Popular stock trading app Robinhood was on the lips of every pundit, politician and punter this week, riding a promise to “democratize finance” — but its denizens are in revolt and its future is uncertain after it restricted trades of GameStop and other unlikely hot stocks.
The app is a victim of its own success — and missteps.
After its users helped goose the shares of GameStop, AMC Entertainment and some other retail stocks its online boosters claimed were undervalued to meteoric levels, Robinhood on Thursday restricted their ability to make trades. Users could sell but not buy more stock as it underwent high volatility.
Rumors swirled in the information vacuum, invoking establishment forces that were supposedly pressuring the app to tighten the screws. And then, late Thursday, Robinhood revealed it had raised $1 billion from its investors to shore up liquidity and cover the unprecedented volume of trading.
“We were not forced by anyone to restrict trades,” Robinhood CEO Vlad Tenev told CNBC on Thursday evening. “We did this on our own, but there was no liquidity problem. We did this proactively.”
Some employees said they feared the company was straying from its mission statement according to messages posted on Blind, an anonymous message posting service that verifies corporate email addresses before allowing posting, reviewed by tech website The Information.
“This sets a horrible precedent,” one message read. The “blowback” will be like that when the app crashed during a March rally, except “on steroids,” the user wrote.
Enraged users filed a proposed class action suit. Regulators have taken notice. Congress is gearing up for hearings. The Securities and Exchange Commission, the country’s top financial regulator, said on Friday it would “closely review actions” by companies that “may disadvantage investors or otherwise unduly inhibit their ability to trade certain securities.”
The new heat will add questions for investors, especially since the company is planning to launch an IPO this year.
“They were totally unprepared. It appears they had not committed sufficient capital to deal with the levels of volatility,” Joshua Mitts, a professor of corporate and securities law at Columbia Law School, told NBC News by phone. “It’s not normal,” he said. “No other brokerage as far as we know needed a billion-dollar bailout.”
On Friday morning, Robinhood initially eased restrictions on the volatile stocks, allowing more purchases, and their values began to rise. But as the day wore on and trading volumes increased, it restricted users to only buying a single share of the restricted stocks, and expanded the list from 13 to over 50.

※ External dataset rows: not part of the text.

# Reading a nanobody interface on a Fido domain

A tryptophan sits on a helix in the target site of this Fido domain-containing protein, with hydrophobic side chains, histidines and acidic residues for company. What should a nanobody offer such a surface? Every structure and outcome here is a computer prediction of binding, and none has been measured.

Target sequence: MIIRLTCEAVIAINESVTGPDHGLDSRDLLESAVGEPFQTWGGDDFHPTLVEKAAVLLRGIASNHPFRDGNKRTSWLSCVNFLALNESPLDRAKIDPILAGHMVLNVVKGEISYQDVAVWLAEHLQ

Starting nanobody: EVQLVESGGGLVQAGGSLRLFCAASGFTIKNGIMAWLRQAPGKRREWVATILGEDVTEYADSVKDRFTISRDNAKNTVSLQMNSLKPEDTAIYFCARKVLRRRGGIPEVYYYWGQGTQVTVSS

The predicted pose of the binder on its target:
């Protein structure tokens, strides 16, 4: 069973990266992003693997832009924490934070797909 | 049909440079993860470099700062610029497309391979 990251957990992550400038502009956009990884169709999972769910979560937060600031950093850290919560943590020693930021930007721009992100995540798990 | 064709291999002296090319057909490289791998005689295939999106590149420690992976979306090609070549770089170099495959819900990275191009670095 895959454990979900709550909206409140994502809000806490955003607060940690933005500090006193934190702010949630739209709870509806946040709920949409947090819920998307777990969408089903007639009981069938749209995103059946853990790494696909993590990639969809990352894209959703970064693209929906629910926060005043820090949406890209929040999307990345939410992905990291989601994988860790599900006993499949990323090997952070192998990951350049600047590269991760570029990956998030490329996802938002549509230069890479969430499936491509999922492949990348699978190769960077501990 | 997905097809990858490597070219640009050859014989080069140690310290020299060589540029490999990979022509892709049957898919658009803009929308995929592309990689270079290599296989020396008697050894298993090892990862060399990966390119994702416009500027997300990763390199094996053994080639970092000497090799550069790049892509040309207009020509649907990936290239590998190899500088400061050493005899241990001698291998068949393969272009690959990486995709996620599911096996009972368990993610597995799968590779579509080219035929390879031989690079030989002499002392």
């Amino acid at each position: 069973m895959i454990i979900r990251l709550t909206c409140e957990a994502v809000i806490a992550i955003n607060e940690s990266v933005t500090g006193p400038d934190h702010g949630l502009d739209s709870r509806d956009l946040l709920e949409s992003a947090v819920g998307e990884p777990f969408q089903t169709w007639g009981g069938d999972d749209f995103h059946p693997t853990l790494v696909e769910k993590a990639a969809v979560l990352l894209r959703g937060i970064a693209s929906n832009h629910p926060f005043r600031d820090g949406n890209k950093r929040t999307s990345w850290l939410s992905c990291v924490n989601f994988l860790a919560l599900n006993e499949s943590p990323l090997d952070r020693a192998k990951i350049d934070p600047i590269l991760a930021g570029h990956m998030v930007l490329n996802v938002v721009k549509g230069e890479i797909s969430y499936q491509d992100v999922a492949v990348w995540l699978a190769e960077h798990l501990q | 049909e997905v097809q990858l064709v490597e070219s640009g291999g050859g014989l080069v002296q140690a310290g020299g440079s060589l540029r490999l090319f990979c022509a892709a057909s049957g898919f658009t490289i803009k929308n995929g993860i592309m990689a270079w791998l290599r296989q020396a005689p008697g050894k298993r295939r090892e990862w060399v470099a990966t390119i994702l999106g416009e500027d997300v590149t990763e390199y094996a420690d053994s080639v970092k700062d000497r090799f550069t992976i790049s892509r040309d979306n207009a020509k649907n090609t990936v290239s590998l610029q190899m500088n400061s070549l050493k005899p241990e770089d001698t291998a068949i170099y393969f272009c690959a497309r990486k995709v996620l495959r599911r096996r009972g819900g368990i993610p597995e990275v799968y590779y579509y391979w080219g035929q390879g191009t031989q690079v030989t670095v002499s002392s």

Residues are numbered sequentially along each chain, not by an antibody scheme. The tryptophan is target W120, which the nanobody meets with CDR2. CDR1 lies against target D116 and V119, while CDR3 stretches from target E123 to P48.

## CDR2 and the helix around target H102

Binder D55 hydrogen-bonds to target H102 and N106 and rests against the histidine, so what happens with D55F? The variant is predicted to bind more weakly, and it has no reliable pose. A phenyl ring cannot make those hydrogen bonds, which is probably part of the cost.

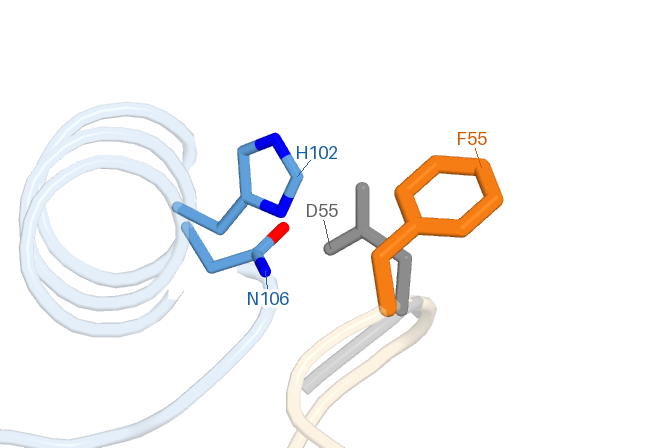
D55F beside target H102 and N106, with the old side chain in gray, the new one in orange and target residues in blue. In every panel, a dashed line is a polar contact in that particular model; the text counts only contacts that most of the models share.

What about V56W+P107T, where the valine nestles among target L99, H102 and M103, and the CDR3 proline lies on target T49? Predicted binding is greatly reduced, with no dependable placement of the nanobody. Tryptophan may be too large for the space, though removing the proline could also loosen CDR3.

The back and forth has all been too much for some users, who posted messages saying they were switching to other apps and brokerages. Rival no-fee stock trading app Webull surged to the number two slot in the Apple App Store. Other esoteric investment assets got a lift as the enthusiasm spread to other investments. Silver ETFs shot up and prices for “Dogecoin,” a cryptocurrency based around images of a cute dog, spiked.
Despite the setbacks, the increased brand recognition for Robinhood could all be grist for the fame mill. But if the number of daily active users — a key metric for investors — plummets, the company could face serious questions from its current and potential funders.
“I’m closing out on Robinhood,” and moving to another brokerage, said Justin Reidy, a 22-year-old software developer from Missouri. “I don’t like the fact they can stop me from investing in GameStop.”
Robinhood’s reported growth has soared from 3 million to 13 million by the end of 2020. Now, the company faces an existential choice.
“They have to grapple with this fundamental inequality between retail investors and Wall Street professionals, and ask themselves whether they’re contributing to this or closing the gap. They bill themselves as the latter,” Mitts said.
“But when users are restricted from trading, due to apparent failure to comply with capital requirements, it raises questions whether they’re filling that mission. They need to be more committed to retail investors — or they’re going to see an exodus,” he said.